Arm && Interventions

Group	Intervention	Description
Addition of Hydroxychloroquine to paclitaxel	Hydroxychloroquine	Hydroxychloroquine will be added to chemotherapy in patients with early stage (1-3) breast cancer and gynecological cancers.

Primary Outcome Measures

Name	Time	Method
Symptomatic CIPN	Throughout study completion, an average of 6 months	The primary endpoint is symptomatic CIPN defined as increase in in FACT-GOG/Ntx-12 questionnaire score of greater than or equal to 3 points post-chemotherapy with hydroxychloroquine in combination with paclitaxel chemotherapy in patients with early-stage breast cancer or gynecologic malignancies.
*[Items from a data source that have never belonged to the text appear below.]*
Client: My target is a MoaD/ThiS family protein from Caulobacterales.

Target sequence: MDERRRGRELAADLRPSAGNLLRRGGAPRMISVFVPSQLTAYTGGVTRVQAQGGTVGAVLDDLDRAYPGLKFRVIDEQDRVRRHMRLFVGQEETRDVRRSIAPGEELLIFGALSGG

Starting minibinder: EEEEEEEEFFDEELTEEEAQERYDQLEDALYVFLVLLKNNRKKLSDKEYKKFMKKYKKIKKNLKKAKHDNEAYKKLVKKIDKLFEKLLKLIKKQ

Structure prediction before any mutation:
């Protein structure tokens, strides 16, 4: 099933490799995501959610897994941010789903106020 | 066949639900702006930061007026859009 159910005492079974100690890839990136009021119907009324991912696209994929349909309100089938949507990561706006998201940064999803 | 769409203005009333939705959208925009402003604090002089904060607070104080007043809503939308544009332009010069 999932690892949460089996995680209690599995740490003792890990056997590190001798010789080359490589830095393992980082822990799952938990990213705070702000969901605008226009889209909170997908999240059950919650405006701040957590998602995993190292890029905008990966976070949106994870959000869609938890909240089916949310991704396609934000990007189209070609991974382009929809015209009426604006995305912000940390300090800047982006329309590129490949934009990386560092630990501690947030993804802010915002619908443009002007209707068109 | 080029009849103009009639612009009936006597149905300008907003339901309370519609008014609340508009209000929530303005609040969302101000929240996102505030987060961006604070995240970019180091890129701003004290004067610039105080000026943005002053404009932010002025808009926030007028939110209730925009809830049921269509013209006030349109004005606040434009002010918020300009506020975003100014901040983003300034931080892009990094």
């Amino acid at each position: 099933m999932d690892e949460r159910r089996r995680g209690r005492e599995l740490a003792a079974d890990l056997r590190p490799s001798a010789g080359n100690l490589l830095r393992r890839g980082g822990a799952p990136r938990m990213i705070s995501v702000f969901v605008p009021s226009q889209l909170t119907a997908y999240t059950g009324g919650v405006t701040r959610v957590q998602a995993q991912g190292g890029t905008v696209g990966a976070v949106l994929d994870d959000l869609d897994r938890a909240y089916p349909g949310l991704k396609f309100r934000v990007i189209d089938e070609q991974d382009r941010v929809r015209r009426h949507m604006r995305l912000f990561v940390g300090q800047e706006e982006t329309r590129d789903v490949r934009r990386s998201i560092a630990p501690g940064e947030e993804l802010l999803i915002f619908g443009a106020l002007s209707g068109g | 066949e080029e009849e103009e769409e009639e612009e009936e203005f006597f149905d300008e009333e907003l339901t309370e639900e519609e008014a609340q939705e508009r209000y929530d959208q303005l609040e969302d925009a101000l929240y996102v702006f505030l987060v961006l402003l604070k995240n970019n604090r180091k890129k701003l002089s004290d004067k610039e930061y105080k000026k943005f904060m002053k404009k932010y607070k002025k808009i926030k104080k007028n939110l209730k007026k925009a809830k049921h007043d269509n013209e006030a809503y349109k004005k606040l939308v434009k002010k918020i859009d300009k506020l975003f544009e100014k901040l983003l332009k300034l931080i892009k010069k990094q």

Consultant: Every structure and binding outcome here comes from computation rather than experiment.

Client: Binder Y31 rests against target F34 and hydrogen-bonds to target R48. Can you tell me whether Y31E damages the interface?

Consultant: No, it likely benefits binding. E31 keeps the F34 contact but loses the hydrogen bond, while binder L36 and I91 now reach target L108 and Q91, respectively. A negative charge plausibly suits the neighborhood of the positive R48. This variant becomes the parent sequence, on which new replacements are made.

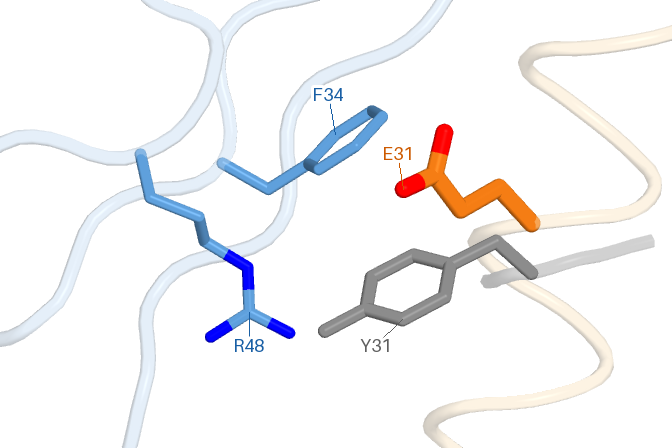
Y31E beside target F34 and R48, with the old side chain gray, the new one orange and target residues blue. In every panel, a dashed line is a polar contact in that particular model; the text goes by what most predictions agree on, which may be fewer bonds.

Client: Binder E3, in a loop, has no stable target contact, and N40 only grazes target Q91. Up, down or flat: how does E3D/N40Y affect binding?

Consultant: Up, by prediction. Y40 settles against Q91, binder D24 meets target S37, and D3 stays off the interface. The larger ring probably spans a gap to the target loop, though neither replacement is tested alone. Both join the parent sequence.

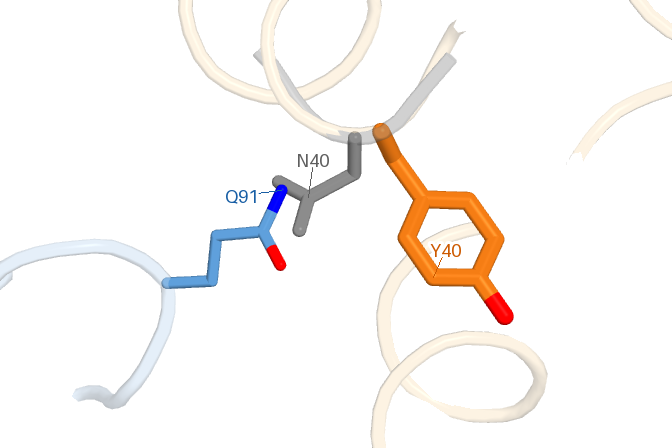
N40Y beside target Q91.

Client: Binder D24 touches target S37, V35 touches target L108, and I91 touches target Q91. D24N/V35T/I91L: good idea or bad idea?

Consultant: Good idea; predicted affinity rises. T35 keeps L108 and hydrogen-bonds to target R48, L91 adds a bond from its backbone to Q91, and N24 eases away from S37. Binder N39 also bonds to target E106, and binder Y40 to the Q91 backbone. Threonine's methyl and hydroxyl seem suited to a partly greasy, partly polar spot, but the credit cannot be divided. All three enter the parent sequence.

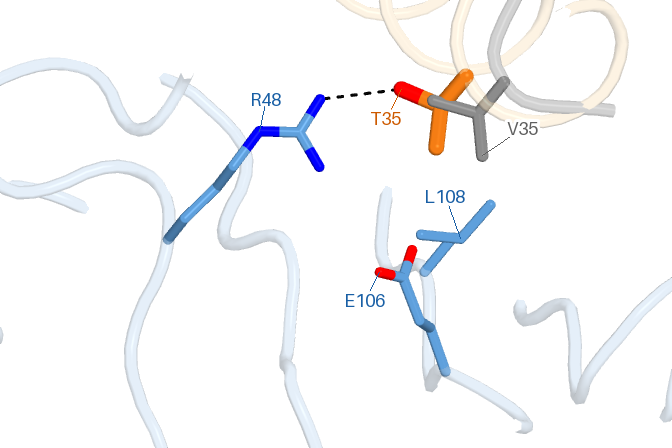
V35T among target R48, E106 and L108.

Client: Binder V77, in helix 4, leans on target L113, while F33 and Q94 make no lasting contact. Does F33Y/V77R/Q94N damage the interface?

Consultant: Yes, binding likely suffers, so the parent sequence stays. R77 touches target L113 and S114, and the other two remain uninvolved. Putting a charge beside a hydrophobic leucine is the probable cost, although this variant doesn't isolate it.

Secondary Outcome Measures

Name	Time	Method
Predicting Symptomatic CIPN: FA and ADC values derived from DTI	Baseline	Baseline fractional anisotrophy (FA) and apparent diffusion coefficient (ADC) values derived from DTI will be used to predict symptomatic CIPN prior to starting and end of chemotherapy.
Predicting Symptomatic CIPN: change in FA and ADC	Baseline and 12 weeks	Change in mean FA and ADC prior to starting and end of chemotherapy will be calculated. The mean of the change in FA and ADC values with 95% confidence intervals will be estimated (post- minus pre- chemotherapy). The baseline values and the change of FA and ADC will be used to predict the development of symptomatic CIPN using logistic regression.
Predicting Symptomatic CIPN: baseline NF-L levels	Baseline	Baseline level of neurofilament light chain (NF-L) will be used to predict symptomatic CIPN. The baseline values will be used to predict development of symptomatic CIPN using logistic regression.
Predicting Symptomatic CIPN: Changes in NF-L levels	Baseline and 12 weeks	Changes in NF-L levels with chemotherapy used to predict development of symptomatic CIPN. NF-L measures will be summarized across time and analyzed using linear mixed effects model.